◆ What the task asks: Return the lines of the data below in which the string "steeply" occurs.

[Stored items]
--- START ---

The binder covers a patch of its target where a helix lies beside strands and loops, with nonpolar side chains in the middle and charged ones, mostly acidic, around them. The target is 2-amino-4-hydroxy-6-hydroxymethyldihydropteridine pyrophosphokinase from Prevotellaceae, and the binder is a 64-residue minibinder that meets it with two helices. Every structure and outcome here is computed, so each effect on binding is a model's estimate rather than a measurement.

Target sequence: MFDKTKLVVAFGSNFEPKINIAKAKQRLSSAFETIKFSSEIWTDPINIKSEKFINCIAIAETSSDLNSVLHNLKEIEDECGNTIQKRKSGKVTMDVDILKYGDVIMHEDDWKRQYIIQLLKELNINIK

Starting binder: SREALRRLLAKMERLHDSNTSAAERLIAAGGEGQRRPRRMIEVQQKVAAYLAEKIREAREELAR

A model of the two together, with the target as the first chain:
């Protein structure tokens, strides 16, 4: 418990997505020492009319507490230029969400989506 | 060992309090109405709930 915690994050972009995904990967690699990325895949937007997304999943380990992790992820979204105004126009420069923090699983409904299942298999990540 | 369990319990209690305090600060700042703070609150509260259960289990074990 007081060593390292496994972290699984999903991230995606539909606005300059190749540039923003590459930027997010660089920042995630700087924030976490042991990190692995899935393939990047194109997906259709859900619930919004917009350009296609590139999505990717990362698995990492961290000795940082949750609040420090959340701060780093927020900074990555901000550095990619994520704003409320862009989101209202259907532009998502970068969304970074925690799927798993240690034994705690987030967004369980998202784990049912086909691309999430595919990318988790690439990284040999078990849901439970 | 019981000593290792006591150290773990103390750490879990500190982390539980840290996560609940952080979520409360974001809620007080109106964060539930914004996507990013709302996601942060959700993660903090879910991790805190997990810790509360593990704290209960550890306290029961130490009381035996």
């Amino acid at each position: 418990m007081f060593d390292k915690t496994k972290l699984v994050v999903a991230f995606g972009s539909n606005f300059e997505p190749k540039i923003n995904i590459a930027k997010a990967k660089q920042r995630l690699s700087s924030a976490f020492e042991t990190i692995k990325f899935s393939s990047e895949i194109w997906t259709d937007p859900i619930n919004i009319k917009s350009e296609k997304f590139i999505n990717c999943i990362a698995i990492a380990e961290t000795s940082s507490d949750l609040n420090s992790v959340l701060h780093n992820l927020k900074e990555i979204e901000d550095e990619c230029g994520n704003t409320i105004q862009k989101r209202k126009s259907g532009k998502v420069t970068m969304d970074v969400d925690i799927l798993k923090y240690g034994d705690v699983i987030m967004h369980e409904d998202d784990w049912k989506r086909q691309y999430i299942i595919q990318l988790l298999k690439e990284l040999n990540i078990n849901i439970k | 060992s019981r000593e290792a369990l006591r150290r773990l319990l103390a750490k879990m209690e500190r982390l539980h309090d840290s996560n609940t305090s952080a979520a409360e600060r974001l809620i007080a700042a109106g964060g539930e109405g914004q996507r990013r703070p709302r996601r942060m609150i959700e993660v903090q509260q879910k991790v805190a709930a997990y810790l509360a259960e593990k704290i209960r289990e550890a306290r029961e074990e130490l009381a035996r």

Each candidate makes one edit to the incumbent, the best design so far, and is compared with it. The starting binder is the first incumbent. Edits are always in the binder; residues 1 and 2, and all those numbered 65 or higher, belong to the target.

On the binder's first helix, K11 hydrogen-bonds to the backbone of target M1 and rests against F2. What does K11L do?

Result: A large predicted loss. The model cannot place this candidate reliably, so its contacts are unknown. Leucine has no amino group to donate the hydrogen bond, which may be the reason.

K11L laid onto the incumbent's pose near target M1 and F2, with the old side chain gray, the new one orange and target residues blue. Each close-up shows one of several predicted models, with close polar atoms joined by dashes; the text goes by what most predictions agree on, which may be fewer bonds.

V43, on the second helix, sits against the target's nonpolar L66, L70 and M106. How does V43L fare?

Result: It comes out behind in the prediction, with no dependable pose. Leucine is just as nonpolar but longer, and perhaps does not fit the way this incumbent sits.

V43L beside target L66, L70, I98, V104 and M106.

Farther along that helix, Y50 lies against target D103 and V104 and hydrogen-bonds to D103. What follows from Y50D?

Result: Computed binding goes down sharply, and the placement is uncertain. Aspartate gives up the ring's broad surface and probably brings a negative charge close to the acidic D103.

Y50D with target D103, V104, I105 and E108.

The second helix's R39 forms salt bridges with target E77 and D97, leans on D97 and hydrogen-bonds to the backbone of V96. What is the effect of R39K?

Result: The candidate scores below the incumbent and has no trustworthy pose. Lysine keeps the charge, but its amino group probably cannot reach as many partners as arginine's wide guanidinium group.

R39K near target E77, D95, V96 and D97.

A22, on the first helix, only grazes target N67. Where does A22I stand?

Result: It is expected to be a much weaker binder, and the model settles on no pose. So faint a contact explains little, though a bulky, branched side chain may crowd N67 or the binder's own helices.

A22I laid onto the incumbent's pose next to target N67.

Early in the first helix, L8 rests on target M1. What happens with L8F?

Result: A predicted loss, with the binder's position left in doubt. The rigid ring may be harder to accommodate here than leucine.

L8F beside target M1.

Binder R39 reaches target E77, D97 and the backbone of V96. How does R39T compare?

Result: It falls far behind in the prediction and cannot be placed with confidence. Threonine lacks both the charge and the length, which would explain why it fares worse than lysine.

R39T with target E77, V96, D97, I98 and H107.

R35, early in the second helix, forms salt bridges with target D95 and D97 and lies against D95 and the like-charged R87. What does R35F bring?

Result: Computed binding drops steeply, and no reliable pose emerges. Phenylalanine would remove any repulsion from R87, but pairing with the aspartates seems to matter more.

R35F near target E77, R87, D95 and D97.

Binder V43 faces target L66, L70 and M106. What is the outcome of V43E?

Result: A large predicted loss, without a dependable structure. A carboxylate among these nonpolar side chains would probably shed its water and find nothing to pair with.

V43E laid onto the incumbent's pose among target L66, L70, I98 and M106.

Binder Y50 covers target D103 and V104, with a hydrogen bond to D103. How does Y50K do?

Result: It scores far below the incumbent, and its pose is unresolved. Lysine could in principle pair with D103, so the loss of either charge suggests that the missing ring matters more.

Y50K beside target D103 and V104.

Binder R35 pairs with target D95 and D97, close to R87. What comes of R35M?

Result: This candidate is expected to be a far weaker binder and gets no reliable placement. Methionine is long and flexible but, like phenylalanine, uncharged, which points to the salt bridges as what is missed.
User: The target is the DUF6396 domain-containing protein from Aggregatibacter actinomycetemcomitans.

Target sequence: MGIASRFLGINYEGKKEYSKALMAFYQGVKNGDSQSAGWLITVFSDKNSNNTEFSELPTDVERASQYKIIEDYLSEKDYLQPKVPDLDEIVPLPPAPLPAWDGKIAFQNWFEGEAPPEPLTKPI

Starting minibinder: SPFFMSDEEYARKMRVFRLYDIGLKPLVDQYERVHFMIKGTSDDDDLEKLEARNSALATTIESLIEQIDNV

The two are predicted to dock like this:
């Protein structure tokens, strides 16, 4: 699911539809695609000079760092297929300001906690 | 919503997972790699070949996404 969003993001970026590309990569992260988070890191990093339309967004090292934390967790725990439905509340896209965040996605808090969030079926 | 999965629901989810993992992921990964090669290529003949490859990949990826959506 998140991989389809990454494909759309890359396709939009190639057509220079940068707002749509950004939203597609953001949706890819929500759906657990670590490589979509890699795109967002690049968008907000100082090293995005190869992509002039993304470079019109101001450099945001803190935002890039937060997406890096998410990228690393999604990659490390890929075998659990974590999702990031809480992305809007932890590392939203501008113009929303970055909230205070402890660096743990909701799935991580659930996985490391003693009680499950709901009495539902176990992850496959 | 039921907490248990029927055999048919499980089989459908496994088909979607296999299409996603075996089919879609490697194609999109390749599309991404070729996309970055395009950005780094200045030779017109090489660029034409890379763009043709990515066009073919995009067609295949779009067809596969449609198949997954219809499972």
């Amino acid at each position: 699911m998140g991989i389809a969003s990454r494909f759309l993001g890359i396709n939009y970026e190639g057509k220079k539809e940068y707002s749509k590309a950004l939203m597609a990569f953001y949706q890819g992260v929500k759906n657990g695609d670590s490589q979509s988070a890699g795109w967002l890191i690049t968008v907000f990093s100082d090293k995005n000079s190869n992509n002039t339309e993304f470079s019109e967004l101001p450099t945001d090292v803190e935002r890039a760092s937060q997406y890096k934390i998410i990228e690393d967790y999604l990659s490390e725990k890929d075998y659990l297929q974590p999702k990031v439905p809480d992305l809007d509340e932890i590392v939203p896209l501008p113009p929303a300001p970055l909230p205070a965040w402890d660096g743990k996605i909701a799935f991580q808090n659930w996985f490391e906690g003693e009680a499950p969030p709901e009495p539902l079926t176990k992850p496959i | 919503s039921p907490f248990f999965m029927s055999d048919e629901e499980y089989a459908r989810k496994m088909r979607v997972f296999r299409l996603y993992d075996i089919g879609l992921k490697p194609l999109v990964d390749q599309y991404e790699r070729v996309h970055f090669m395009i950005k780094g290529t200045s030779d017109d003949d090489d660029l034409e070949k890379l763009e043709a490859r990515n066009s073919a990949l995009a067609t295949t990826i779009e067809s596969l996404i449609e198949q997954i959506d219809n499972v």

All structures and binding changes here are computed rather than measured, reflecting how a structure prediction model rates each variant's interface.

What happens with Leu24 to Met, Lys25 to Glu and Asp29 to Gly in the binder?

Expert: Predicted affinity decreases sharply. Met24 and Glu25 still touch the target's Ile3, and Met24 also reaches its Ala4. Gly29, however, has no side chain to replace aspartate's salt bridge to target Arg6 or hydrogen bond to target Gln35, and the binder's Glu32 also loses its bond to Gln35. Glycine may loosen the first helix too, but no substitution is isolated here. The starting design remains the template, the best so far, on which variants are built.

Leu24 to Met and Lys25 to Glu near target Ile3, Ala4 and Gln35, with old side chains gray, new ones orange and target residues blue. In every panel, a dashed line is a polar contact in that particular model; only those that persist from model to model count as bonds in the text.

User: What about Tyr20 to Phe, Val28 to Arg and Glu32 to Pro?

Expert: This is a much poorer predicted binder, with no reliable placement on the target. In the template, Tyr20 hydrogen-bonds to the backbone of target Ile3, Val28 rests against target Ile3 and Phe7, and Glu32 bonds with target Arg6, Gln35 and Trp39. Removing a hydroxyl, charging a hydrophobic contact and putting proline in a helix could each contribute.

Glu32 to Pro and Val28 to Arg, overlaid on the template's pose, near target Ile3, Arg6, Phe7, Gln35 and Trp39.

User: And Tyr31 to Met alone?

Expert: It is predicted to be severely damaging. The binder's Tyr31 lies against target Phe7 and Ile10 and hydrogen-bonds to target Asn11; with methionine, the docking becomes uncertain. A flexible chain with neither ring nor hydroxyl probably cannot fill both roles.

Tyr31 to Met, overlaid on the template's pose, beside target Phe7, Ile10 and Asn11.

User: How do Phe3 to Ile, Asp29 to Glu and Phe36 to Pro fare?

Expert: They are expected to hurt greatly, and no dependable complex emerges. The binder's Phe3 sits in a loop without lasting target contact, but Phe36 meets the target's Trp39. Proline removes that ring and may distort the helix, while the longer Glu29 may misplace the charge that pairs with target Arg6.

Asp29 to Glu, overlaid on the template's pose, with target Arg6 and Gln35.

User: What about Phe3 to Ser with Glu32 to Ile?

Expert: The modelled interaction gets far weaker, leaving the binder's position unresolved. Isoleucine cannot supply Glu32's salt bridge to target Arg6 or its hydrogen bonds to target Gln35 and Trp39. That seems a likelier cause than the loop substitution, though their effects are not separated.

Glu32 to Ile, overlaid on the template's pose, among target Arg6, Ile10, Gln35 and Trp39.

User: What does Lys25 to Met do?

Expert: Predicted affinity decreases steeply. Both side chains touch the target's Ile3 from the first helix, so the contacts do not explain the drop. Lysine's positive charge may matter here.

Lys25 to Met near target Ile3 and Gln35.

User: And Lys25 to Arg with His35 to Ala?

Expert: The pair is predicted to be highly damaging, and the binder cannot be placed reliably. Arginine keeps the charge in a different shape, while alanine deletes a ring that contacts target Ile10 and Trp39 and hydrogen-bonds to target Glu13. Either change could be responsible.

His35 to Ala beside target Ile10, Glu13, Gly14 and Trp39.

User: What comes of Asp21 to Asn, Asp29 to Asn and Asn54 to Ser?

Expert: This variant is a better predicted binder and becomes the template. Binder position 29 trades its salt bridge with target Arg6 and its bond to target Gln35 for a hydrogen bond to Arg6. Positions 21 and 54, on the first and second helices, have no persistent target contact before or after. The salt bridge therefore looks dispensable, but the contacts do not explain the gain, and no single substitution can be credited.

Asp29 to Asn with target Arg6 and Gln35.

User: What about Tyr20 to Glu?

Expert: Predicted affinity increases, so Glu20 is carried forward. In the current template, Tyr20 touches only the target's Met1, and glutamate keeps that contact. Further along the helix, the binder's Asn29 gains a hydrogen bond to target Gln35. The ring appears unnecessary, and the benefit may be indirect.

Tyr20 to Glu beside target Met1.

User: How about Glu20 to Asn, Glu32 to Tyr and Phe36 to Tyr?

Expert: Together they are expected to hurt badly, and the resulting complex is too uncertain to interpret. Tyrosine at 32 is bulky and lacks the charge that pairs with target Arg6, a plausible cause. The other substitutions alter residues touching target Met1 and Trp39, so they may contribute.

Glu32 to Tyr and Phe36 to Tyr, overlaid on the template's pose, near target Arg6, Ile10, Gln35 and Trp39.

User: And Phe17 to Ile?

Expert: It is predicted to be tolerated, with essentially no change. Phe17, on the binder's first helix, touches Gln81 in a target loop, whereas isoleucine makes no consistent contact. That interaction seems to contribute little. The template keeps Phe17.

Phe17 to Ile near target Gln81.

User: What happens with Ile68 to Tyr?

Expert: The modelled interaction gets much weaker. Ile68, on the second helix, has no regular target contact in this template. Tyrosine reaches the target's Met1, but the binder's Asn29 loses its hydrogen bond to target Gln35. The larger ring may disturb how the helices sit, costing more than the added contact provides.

--- END ---

◆ Written solution:
Result: Computed binding drops steeply, and no reliable pose emerges. Phenylalanine would remove any repulsion from R87, but pairing with the aspartates seems to matter more.
Expert: Predicted affinity decreases steeply. Both side chains touch the target's Ile3 from the first helix, so the contacts do not explain the drop. Lysine's positive charge may matter here.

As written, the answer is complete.